The Reverse “Deplorables” Campaign in Germany

The “struggle for recognition” drives both anti-elite populism and identity politics.

Nicolas Ortega for Noema Magazine
Credits

Nathan Gardels is the editor-in-chief of Noema Magazine.

The prospects for Olaf Scholz, the Social Democratic Party’s candidate for chancellor in the coming German election, are looking up because he has stopped looking down. 

His poll numbers are climbing the more he abandons the elite rhetoric of fierce competition in the flat world of globalization that champions the sophisticates who dominate cosmopolitan culture industries and the cult of canny entrepreneurs whose algorithms scale them up to unicorns overnight, mythically making it to the top through nothing other than their singular genius and clever marketing moves.

The imputation is that those who merely work with their hands and hearts to make the daily world turn — the very store clerks, elderly caretakers, waiters, janitors, meatcutters, supply packagers, delivery drivers and others on the front line of the COVID battle — are second-class citizens, if not slackers and losers who deserve low pay and lowly regard as proper compensation for their lack of ambition and college credentials.

When such constituencies actively resent this demotion of their dignity, they are cast into Hillary Clinton’s condescendant category of “deplorables.” Perhaps more than anything else, this rift in the social status-sphere is what roils politics across Western democracies today.

Understanding this, Scholz has sought to reverse the implicit disdain for average workers and pledged to restore a society that respects their dignity and compensates them for their real value upon which the success of all others is built.

Scholz’s political message is informed by his reading of philosopher Michael Sandel’s 2020 book, “The Tyranny of Merit.” 

Sandel’s use of the word “merit” is unfortunate since it can mean nothing more than the knowledge and experience to do something with competence. He deploys the term instead to disparage what he calls the “rhetoric of the rising” used by the “professional classes” who dominated the center-left politics of the Tony Blair and Barack Obama era. 

Their mantra was that the best route to success in a relentlessly competitive world was for the individual to aggressively strive for the highest grades and prestigious credentials, especially from the most elite schools, in order to access the top law or financial firms, or as an entrée into the universe of high-tech startups promising to richly reward their entrepreneurial swagger.

The best would scale the heights. When success came, it was due to nothing other than making it on their own “merit.” “Then those who rise by dint of effort, talent, hard work, will deserve their place, will have earned it,” says Sandel. “The implication is that those who do not rise will have no one to blame but themselves.” 

In Sandel’s reading, this patronizing blame on the un-rising is the root of the populist revolt. Scholz agrees.
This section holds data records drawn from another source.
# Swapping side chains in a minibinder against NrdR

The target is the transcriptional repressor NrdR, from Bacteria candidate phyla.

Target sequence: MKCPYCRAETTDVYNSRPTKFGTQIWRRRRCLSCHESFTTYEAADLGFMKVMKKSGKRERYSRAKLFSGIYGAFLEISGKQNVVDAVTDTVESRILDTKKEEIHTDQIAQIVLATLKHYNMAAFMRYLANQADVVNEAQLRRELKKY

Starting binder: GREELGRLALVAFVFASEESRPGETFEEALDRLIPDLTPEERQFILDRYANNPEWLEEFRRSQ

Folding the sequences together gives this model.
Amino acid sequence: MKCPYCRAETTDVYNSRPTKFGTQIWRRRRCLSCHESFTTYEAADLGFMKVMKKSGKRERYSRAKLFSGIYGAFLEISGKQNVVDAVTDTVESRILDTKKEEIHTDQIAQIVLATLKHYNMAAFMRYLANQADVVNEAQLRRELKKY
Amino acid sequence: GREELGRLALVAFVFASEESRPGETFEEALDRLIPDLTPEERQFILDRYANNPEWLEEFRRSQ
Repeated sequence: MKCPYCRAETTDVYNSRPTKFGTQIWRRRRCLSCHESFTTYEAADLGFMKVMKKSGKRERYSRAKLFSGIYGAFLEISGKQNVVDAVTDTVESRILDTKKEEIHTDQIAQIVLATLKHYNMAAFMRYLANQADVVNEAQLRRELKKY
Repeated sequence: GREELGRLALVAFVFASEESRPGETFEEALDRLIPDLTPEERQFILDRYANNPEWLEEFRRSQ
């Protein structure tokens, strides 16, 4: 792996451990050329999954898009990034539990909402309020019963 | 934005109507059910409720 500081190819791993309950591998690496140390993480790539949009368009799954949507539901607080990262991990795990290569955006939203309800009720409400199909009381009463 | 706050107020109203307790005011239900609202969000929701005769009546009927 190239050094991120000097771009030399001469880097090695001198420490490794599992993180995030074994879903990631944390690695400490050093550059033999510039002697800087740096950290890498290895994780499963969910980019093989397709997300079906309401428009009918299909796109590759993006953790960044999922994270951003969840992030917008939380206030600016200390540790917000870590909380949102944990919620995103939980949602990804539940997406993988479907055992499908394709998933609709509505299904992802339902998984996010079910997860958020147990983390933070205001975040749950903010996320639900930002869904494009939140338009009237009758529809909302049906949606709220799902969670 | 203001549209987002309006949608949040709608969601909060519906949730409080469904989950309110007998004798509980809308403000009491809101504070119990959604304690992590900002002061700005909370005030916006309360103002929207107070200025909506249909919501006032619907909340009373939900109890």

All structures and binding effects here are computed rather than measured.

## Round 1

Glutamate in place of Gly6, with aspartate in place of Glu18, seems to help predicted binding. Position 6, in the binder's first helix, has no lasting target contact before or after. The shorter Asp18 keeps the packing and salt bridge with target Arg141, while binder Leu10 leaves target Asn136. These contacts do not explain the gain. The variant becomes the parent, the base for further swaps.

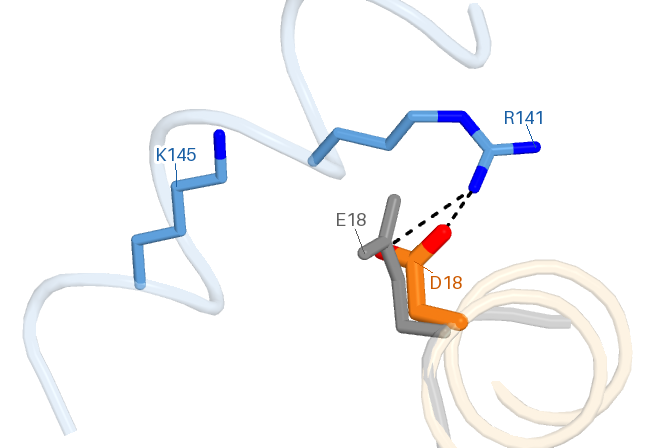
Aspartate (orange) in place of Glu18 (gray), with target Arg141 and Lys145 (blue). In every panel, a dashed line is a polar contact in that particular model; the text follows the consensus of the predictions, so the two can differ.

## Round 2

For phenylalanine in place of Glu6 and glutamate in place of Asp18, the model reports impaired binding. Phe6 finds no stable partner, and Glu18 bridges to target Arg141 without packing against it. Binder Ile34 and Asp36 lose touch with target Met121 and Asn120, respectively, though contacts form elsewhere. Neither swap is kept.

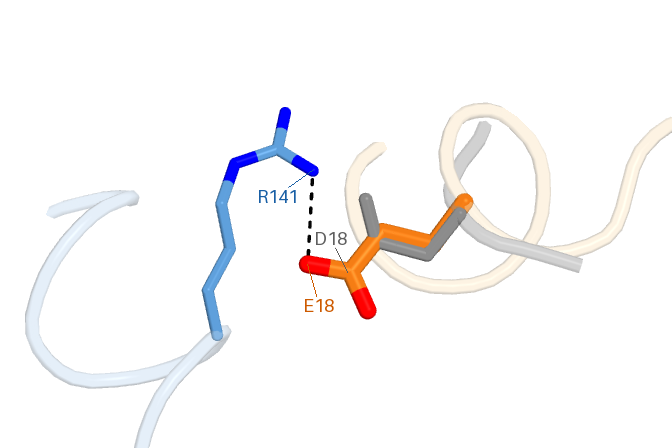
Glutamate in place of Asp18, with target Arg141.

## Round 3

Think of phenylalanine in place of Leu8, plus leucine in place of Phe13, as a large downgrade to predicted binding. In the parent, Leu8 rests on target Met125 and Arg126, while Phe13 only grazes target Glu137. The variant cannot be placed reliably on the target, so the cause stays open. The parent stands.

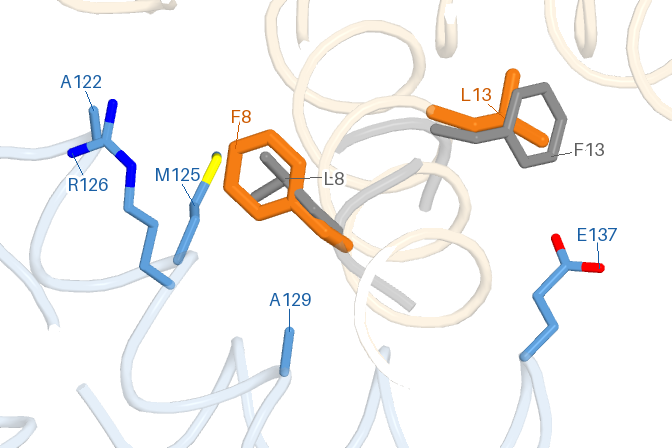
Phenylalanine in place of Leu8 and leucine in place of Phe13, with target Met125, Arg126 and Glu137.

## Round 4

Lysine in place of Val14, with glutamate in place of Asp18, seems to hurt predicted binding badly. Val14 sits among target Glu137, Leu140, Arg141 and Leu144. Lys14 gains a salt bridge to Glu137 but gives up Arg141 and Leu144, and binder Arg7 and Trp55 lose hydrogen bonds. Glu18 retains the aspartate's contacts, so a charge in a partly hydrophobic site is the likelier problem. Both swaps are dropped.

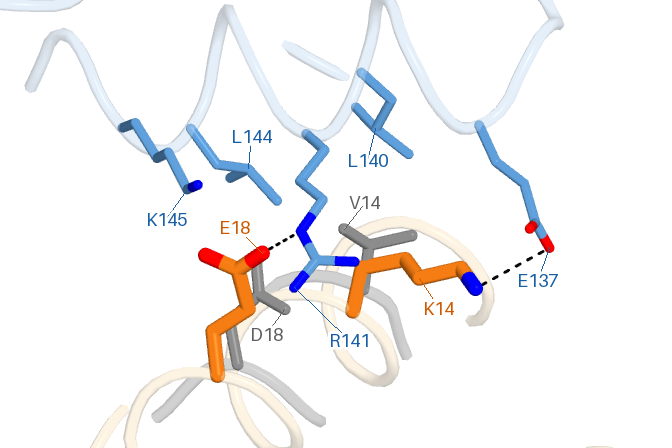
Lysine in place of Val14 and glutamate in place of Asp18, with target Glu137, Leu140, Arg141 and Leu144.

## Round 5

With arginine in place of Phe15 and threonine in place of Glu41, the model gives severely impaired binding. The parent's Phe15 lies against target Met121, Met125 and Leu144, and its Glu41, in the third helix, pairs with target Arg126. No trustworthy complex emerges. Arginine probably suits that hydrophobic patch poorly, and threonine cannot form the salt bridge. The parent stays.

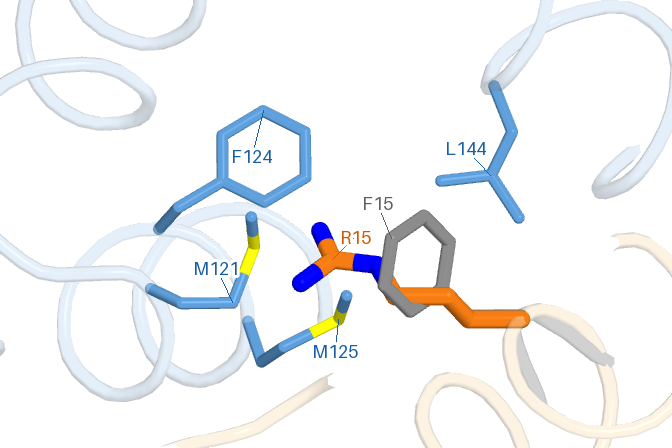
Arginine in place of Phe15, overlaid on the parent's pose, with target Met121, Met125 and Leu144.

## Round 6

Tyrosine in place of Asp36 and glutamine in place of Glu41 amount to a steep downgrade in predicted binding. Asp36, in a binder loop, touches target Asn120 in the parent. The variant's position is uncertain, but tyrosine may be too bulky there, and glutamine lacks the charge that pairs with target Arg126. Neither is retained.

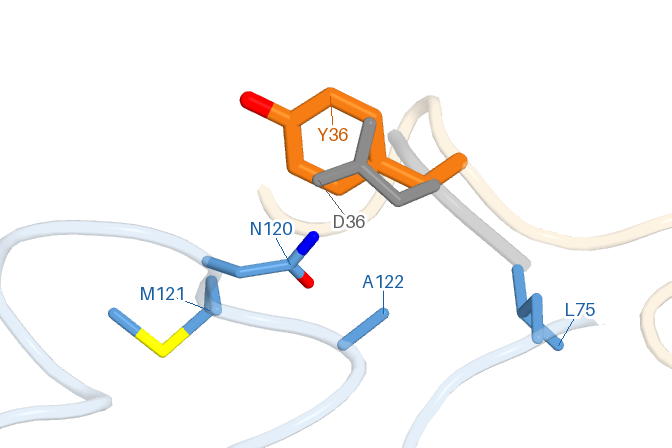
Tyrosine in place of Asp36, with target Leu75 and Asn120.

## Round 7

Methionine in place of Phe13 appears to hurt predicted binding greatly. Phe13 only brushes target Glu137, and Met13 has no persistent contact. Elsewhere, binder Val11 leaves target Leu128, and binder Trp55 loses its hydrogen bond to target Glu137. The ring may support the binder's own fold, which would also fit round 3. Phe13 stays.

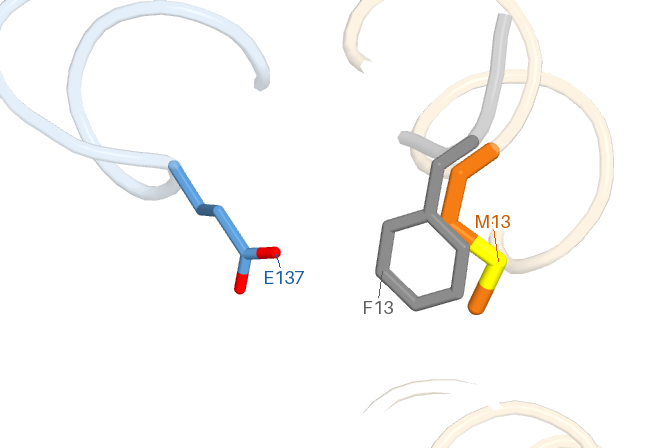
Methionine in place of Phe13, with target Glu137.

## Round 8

And that is what he is trying to uproot in German politics. 

“Why did Britain vote for Brexit if it was against its own interest?” he asks. “Why did America vote for Trump? I believe it is because people are experiencing deep social insecurities, and lack appreciation for what they do. … We see the same dissatisfaction and insecurity not just in the U.S. or the U.K. but in the Netherlands, Sweden, Denmark, Finland, Norway, Austria or Germany. … Among certain professional classes, there is a meritocratic exuberance that has led people to believe their success is completely self-made. As a result, those who actually keep the show on the road don’t get the respect they deserve. That has to change.” 

Scholz wants to replace the self-serving ideology of “merit” with one of societal “respect,” calling out the hypocritical “applause” for frontline workers during the pandemic so far unaccompanied by any commensurate revaluation of their economic worth. He has pledged to start heading down that path with a $15 per hour minimum wage in his first year in office if elected, something that has long been resisted in Germany. Scholz has also pledged to preserve and invigorate the country’s apprenticeship programs for small and medium size industries, which are the backbone of its manufacturing strength and working-class employment, while loosening fiscal strictures that inhibit investment and spending that would boost the fortunes of those who labor in the basic service economy.

The election on September 26 will demonstrate whether Scholz’s approach resonates with voters, many of whom have abandoned the mainstream parties of the postwar period. More than any set of policies, his crusade for “respect” that would stamp the dignity of recognition on every level of society would go a good distance in stemming the animus of resentment that fuels anti-elite populism.

Hegel long ago understood that since identity is established inter-subjectively, the lack of recognition by others would lead to “a struggle for recognition,” such as we have seen in recent years not only in the white working class precincts of the rusting belt, but in its symbiotic twin of race and gender identity politics that have seized university campuses.  

Neither, of course, is a self-contained phenomenon, but cut across other life experiences that ultimately define a person’s place in the world. They may even align now and again along the anti-authoritarian or libertarian axis they sometimes share.

What has sustained faith in all the great religions over millennia is precisely the spirit — if not always its practice — of inclusivity in which none are privileged and every believer is equally valued in the eyes of their God. 

If Scholz can lead the way in fostering that same dignity of recognition in political life, there is some hope of escaping the struggle for it that is ripping contemporary societies apart.